Miasteczko jest ... nijakie ... w porównaniu z naszym Ermioni W oczy od razu rzuca się ogromny kościół ... z daleka nawet ładny
Na okolicznych zboczach widoczne są "meteorytowe dziury" ...
Zupełnie odmiennego zdania co do Kilady jest mój mąż ... Są promy, kutraki, no i najważniejsze ... statki towarowe
Mąż mój zupełnie zwariował ... wlazł na jeden z tych statków i mówi: "Zrób mi zdjęcie" ... normalnie pierwszy raz usłyszałam to zdanie z ust mojego męża Oczywiście zdjęcie mu zrobiłam ...

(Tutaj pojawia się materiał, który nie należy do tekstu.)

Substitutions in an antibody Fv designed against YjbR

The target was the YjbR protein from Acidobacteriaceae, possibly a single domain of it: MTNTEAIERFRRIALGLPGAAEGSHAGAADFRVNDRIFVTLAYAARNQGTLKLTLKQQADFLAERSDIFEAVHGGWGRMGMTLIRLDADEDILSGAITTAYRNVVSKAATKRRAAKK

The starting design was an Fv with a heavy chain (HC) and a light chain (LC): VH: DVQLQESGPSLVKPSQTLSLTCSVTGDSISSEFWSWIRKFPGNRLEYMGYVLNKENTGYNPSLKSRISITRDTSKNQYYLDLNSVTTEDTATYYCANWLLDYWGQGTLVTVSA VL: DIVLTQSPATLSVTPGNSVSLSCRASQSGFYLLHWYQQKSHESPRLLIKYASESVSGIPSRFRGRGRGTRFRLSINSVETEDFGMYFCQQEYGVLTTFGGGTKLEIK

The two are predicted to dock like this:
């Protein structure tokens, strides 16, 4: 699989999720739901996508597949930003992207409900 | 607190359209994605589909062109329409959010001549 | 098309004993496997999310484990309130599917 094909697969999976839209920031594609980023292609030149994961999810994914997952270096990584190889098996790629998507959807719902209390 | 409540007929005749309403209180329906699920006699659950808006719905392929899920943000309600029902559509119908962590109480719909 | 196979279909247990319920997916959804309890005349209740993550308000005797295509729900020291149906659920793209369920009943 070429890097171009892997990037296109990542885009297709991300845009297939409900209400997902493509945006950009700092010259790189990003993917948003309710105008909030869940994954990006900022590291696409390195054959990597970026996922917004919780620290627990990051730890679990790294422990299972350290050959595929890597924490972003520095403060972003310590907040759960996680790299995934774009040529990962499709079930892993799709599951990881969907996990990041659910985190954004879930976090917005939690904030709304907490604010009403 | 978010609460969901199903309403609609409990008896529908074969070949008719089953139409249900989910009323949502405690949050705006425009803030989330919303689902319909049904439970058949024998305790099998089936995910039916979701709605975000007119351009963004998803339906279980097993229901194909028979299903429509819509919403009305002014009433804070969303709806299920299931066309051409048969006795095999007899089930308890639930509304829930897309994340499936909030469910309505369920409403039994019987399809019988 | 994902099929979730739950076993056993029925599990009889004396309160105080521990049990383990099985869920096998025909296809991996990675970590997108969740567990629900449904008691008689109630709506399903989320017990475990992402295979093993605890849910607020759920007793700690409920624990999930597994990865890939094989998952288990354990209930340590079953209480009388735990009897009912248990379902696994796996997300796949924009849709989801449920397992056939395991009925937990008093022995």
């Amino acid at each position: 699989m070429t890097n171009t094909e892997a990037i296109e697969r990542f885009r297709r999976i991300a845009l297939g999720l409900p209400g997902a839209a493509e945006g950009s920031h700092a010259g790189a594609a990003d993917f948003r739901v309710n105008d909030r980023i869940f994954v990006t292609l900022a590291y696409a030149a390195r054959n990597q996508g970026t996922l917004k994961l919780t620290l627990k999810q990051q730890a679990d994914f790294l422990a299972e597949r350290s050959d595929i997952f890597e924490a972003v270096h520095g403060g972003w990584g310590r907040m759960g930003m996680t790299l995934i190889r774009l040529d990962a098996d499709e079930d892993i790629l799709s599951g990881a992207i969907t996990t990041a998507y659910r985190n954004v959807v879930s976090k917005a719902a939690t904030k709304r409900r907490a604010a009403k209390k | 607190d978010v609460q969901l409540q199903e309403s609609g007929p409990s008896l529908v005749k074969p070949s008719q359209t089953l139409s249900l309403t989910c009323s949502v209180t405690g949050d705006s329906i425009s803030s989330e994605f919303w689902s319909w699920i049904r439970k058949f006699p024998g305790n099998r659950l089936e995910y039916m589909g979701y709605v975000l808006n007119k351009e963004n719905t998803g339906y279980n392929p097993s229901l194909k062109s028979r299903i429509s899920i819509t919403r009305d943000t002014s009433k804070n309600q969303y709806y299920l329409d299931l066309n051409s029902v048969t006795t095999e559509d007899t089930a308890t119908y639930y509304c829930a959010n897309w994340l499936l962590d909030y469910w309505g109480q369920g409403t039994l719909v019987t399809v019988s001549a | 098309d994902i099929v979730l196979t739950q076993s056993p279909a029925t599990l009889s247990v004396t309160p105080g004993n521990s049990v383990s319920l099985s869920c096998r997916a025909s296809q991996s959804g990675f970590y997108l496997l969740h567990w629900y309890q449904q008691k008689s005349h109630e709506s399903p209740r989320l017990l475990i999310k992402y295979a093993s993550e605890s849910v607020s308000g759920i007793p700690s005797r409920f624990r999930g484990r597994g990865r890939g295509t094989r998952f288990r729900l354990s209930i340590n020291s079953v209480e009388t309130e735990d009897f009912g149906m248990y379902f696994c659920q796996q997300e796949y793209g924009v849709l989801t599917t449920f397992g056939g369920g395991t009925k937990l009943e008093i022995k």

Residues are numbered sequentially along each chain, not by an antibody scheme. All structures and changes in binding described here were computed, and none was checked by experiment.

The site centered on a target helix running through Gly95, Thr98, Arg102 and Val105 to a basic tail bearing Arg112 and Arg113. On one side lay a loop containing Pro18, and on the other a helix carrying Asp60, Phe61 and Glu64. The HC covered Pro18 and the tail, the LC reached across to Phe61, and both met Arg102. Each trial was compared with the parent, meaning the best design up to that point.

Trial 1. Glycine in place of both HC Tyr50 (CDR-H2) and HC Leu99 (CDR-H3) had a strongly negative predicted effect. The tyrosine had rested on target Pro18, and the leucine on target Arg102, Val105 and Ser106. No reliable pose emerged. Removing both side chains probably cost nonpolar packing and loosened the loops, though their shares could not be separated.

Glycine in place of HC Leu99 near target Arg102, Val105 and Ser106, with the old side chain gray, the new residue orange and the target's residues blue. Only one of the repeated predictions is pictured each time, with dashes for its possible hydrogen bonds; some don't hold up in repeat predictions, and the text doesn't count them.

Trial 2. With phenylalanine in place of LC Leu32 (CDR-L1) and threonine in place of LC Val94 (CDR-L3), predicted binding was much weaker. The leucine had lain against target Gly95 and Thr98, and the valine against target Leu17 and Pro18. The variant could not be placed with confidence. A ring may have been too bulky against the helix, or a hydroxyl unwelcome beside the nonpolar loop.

Zostawiamy męża mego przy tych statkach ... niech się napatrzy
Idziemy zajrzeć do kościoła ...
Wychodzimy z kościoła, a mąż w dalszym ciągu siedzi i podziwia statki ...
Ledwo odciągnęłam go od jednego pływającego żelastwa, to znalazł sobie inne starocie do podziwiania ...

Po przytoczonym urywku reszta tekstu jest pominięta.